By Brocky - Tuesday, April 24, 2012 9:48 AM
This is a good example of the learning processes from the WAI. I never knew that Freightliner ever built any special purpose trucks like this, which is why I assumed that it was a Freightliner cab on some other chassis.

Did White own Freightliner at the time this truck was built??
By Bill White - Tuesday, April 24, 2012 1:03 PM
Brocky, White never owned Freightliner they just marketed it, Consolidated Freightways owned it
In the 1930s they started their own truck manufacturing

By Brocky - Tuesday, April 24, 2012 5:19 PM

Thank you for the info.

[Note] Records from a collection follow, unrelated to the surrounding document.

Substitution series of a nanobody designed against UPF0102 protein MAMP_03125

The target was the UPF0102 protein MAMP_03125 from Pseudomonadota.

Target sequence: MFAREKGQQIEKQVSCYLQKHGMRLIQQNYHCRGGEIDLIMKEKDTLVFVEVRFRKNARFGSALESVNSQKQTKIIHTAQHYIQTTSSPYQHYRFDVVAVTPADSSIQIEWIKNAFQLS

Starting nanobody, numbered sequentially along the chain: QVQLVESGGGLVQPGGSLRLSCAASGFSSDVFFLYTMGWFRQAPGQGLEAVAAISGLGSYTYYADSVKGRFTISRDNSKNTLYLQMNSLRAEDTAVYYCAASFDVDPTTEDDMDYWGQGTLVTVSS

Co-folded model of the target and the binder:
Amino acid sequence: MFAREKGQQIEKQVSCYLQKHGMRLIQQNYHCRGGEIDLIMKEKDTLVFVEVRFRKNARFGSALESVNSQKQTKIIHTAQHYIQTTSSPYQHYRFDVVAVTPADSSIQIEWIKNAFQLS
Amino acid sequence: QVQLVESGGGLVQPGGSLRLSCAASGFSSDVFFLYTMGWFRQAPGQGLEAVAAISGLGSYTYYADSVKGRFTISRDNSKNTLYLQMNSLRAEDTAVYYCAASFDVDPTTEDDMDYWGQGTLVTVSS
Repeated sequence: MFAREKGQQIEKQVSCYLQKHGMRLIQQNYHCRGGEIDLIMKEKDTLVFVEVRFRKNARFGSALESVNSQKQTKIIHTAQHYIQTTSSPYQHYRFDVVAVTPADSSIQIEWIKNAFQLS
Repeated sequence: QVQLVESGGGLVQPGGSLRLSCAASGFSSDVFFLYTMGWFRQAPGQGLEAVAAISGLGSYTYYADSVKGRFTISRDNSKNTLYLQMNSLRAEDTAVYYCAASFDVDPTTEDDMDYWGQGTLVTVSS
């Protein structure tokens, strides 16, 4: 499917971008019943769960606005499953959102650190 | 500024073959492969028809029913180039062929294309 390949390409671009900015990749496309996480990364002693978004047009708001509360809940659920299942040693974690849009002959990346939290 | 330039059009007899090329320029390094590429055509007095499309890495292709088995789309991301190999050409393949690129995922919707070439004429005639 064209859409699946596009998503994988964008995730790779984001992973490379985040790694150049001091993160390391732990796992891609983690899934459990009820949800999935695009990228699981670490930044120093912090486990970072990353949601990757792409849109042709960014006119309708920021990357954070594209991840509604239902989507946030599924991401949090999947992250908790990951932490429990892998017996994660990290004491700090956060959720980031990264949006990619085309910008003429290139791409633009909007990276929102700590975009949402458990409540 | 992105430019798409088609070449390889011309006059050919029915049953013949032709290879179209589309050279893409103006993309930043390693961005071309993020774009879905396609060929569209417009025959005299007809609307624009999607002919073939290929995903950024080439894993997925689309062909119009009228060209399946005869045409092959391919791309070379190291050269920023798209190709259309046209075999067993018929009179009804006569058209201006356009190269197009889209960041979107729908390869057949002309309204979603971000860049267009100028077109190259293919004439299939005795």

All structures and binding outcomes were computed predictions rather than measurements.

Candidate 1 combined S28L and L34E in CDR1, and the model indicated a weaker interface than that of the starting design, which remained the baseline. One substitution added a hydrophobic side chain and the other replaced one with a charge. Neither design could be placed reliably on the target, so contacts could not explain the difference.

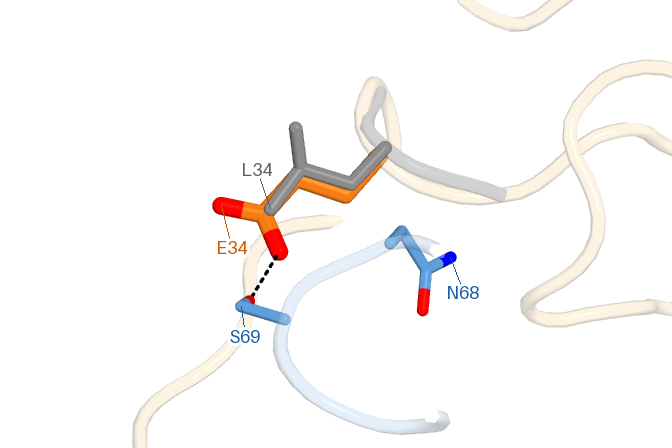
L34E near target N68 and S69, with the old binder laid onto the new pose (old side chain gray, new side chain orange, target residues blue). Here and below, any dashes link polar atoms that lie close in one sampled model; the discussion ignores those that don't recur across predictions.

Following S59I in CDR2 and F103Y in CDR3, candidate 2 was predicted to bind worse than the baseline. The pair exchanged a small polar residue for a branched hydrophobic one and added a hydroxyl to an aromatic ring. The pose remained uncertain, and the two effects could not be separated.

I am a slow learner, Had thought White had some ownership in them when they had their name as part of the logo on the front.
By MandoRocky - Wednesday, April 25, 2012 5:08 AM
White was happy to imply ownership of Freightliner, but CF was the sole owner until 1981. The internal publications rarely mention White Motor company, and the use of the White-Freightliner usually only on a completed truck.

From some of the early pictures, I believe that the plant signage only identified the building as Freightliner as can be seen in this photo dated 1960 of an prototype Freightliner Conventional discussed here before.

I take this as an indication the Tom Taylor and then Ken Self were proud of what they had accomplished and weren't going to be swallowed up by White.